**TASK TO CARRY OUT**
Look below for the line holding "F52R is predicted" and the line holding "The starting design is a helical". Transcribe exactly those lines and all lines between them, nothing more.

** DATA SUPPLIED follows **

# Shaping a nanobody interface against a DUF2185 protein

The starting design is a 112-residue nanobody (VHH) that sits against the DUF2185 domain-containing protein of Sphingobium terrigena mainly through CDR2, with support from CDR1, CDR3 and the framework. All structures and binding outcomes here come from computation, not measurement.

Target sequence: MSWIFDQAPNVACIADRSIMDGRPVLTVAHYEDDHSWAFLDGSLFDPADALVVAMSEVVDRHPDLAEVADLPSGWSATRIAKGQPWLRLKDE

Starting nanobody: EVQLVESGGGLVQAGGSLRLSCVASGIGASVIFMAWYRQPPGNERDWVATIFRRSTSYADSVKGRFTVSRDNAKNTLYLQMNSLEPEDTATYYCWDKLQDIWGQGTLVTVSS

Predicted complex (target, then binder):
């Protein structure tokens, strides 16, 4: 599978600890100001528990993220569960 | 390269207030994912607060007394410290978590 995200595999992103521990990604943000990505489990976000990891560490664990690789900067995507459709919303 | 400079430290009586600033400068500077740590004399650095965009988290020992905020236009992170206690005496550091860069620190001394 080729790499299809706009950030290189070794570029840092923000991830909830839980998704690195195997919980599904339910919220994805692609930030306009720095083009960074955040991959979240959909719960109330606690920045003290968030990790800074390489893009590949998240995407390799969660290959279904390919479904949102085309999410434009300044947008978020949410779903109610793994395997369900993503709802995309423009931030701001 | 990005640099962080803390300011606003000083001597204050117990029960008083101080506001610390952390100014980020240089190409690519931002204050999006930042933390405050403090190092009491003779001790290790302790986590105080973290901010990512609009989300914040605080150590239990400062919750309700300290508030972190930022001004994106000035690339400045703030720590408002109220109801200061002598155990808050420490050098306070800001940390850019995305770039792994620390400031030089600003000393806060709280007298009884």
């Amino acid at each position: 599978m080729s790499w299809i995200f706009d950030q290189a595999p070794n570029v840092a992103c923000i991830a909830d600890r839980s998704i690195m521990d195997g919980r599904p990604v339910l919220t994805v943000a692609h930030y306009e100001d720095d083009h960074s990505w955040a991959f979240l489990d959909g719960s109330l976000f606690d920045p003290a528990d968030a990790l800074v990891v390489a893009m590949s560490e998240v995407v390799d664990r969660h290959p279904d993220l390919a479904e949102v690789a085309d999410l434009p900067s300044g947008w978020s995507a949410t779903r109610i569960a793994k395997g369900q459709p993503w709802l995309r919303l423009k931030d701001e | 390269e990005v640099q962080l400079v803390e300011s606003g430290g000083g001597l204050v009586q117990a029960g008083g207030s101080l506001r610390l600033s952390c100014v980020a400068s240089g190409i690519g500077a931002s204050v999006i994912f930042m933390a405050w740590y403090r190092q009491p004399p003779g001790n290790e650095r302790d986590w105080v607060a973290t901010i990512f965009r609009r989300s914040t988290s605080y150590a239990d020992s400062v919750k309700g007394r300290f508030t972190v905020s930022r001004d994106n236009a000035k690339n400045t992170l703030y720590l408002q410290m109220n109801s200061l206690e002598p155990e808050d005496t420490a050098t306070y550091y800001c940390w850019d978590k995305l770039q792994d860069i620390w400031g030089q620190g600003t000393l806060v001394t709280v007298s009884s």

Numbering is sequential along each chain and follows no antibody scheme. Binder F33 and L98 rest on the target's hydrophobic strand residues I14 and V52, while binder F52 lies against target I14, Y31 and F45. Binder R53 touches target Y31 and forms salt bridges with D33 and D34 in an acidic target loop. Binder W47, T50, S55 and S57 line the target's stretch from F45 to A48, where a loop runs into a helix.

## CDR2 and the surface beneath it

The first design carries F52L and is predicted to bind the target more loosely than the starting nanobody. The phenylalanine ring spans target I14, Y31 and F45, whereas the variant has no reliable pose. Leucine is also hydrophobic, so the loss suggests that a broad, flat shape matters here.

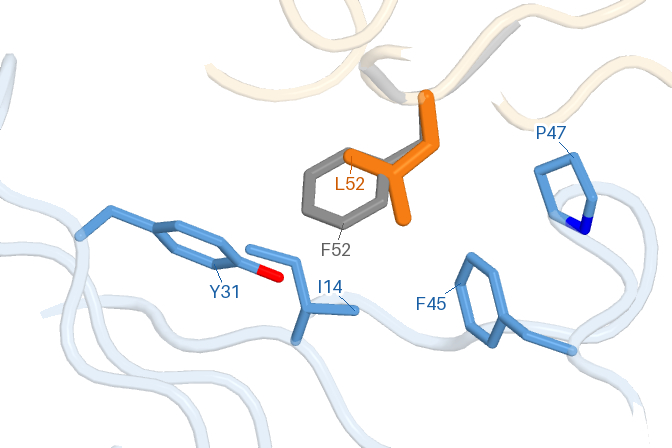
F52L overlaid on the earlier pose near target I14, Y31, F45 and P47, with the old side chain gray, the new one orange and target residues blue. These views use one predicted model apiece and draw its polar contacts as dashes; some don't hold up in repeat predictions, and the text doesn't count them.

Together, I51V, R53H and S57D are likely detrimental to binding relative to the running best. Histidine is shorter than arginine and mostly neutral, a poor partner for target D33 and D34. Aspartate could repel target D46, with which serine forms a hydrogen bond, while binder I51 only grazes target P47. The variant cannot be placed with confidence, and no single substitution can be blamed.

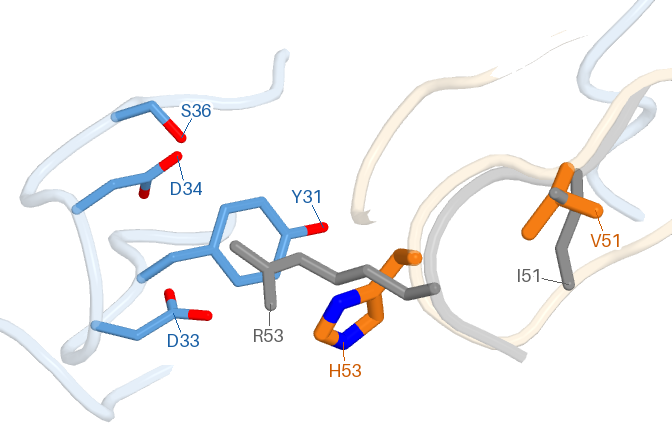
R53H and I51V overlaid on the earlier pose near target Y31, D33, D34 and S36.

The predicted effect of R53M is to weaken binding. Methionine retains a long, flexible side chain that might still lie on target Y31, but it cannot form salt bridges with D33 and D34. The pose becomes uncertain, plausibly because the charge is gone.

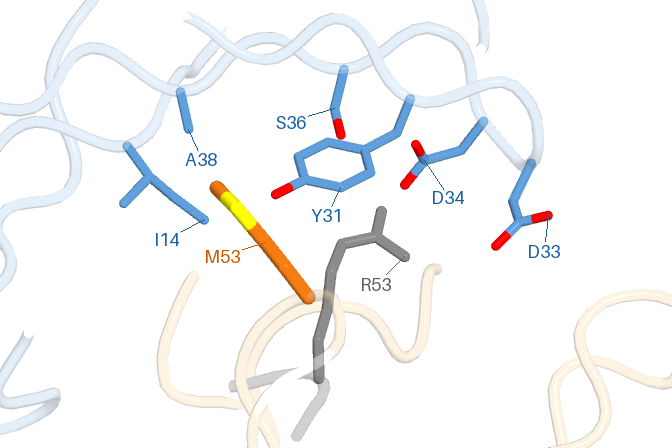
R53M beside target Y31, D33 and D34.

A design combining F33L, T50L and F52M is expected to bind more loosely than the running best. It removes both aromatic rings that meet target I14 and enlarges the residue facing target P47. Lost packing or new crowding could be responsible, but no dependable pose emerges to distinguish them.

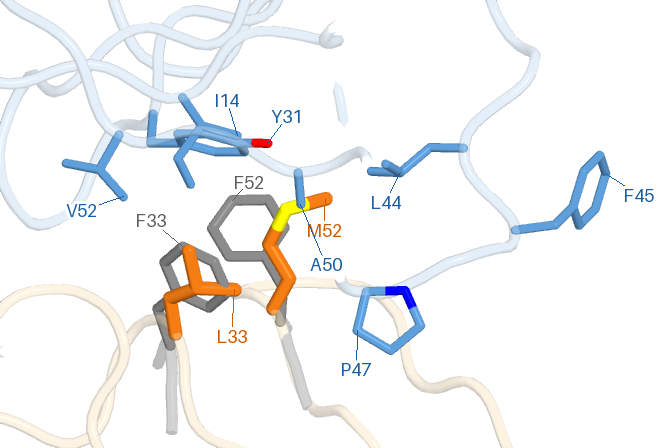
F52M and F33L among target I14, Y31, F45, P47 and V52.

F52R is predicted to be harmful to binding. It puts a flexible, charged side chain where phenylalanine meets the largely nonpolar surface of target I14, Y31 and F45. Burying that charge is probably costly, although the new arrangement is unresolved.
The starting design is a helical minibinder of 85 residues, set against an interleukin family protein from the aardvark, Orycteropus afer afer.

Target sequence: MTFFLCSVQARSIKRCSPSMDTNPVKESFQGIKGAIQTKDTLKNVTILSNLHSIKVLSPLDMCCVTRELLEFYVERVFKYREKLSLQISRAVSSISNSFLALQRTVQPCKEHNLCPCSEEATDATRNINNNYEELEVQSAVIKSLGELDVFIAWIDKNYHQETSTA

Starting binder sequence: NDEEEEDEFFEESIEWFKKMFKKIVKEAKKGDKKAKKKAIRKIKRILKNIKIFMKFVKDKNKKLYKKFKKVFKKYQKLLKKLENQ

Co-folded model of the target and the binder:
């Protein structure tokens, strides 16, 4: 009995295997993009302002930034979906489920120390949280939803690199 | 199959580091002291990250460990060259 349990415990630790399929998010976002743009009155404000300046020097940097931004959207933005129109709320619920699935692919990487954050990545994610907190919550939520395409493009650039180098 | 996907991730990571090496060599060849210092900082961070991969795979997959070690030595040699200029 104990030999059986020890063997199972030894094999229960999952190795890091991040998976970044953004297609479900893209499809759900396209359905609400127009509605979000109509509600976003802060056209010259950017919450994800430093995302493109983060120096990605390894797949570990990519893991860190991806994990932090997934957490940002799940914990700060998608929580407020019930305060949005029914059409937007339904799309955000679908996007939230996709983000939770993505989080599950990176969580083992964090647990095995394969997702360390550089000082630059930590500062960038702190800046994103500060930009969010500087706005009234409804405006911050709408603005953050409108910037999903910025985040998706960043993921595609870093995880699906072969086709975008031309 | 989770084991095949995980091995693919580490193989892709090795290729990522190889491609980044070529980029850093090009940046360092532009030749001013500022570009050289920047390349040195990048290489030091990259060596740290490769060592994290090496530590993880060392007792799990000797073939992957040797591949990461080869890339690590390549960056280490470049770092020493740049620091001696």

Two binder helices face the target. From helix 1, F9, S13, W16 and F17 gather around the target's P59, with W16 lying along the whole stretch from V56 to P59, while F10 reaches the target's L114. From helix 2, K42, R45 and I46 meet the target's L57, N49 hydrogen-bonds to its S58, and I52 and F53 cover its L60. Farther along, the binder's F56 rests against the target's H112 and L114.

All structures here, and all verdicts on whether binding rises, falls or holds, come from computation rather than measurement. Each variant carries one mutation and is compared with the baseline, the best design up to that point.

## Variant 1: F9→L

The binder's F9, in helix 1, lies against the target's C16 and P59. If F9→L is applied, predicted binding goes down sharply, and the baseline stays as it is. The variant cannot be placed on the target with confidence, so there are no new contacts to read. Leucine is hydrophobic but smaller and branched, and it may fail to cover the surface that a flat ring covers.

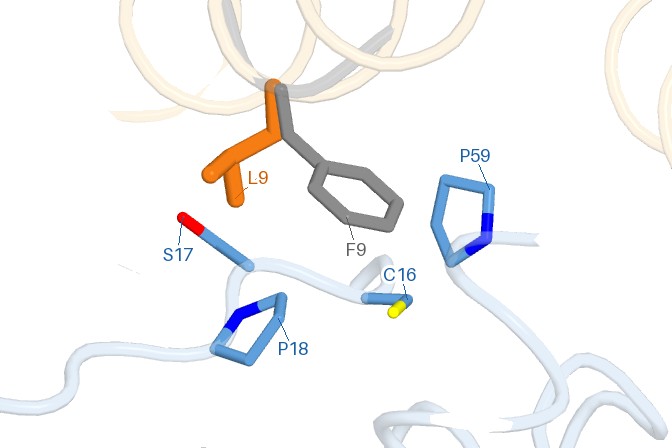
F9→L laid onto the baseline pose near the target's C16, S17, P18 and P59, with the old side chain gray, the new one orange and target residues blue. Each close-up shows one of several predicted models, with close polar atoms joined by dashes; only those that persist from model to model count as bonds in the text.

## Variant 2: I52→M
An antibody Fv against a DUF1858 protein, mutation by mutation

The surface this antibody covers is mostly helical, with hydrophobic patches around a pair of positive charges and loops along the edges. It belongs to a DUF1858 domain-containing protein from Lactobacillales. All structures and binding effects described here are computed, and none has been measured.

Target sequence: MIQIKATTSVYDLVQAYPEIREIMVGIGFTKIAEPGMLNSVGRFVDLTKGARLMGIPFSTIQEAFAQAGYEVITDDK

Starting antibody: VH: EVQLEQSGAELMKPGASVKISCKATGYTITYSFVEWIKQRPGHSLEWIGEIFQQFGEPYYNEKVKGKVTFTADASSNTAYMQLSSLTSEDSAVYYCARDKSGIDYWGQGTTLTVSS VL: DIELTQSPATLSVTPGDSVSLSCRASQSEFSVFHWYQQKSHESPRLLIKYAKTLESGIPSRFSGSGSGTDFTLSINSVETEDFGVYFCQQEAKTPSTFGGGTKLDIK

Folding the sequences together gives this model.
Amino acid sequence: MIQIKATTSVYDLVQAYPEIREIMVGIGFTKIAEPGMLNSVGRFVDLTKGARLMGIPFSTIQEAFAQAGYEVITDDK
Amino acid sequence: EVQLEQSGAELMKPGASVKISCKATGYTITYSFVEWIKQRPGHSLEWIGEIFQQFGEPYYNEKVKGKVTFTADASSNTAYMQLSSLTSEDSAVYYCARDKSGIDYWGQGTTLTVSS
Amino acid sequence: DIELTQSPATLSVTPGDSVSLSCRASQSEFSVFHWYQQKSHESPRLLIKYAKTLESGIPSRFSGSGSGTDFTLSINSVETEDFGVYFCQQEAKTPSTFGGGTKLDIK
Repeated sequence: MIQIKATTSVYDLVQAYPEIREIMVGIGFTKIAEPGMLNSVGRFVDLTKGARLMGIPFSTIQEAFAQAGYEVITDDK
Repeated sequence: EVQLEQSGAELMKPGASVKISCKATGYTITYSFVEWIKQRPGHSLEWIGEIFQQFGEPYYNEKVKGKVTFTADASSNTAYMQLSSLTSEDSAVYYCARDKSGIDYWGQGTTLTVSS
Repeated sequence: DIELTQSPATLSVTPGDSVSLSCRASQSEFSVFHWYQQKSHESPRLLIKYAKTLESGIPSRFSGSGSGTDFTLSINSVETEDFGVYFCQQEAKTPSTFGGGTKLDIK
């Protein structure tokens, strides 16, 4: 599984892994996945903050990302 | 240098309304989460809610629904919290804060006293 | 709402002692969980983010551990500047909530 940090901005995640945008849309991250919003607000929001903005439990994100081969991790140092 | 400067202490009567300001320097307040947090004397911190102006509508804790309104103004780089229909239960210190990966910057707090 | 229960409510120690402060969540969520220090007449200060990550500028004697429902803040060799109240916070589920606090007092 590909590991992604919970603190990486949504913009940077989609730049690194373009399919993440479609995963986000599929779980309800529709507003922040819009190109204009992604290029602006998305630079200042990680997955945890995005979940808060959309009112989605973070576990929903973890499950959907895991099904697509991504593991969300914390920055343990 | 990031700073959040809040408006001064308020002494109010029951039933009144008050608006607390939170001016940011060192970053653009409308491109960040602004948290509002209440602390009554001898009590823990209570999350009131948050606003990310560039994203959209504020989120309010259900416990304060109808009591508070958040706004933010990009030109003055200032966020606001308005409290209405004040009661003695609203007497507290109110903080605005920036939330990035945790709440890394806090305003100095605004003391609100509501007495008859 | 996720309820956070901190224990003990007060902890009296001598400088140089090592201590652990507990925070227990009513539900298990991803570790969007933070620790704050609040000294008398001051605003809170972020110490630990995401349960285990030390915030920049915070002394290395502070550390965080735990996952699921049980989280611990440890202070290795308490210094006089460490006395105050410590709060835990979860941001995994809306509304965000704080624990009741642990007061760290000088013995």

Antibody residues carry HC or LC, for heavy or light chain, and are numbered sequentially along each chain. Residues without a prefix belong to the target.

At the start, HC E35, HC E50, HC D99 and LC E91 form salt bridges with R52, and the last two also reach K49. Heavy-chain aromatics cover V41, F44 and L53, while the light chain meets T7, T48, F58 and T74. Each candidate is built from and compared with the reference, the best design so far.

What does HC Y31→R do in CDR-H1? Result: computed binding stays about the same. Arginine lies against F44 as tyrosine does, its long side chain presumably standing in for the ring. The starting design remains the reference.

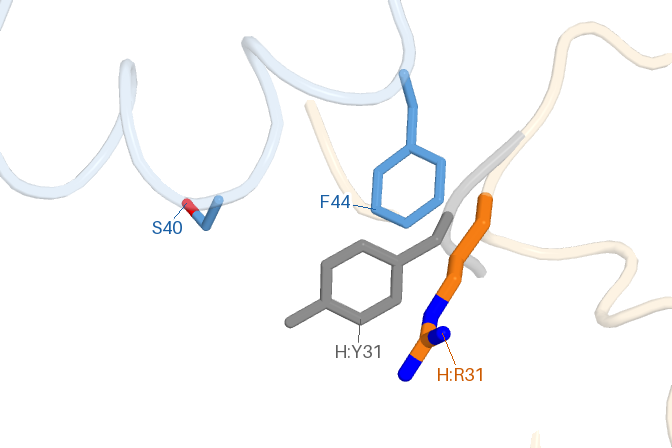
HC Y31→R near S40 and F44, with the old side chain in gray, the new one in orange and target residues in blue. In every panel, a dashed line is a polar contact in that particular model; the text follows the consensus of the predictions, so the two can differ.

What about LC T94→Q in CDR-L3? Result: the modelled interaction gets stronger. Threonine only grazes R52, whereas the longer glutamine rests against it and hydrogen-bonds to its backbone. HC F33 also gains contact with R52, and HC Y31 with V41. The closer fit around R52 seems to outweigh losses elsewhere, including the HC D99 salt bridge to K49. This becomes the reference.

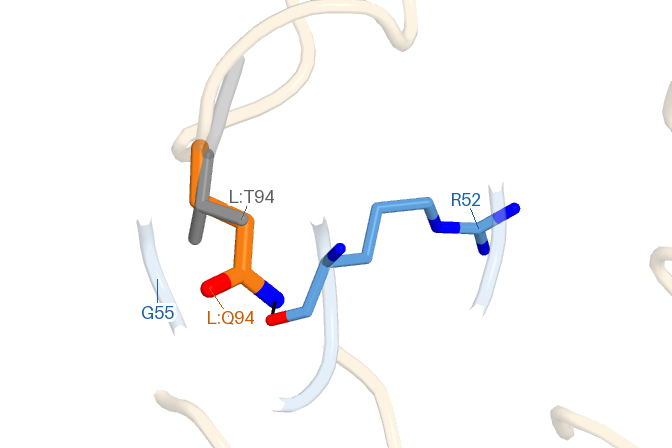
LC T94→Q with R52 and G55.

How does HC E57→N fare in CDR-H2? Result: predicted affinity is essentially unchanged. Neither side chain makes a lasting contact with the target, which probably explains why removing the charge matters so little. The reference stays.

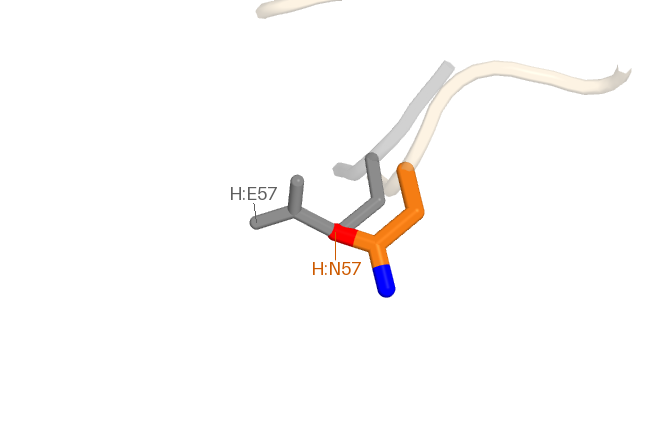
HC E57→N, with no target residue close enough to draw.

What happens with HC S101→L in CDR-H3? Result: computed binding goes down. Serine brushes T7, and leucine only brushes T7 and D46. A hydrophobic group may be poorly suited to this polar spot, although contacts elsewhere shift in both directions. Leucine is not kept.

** End of DATA SUPPLIED **

**RESULT FOR THIS EXERCISE**
F52R is predicted to be harmful to binding. It puts a flexible, charged side chain where phenylalanine meets the largely nonpolar surface of target I14, Y31 and F45. Burying that charge is probably costly, although the new arrangement is unresolved.
The starting design is a helical minibinder of 85 residues, set against an interleukin family protein from the aardvark, Orycteropus afer afer.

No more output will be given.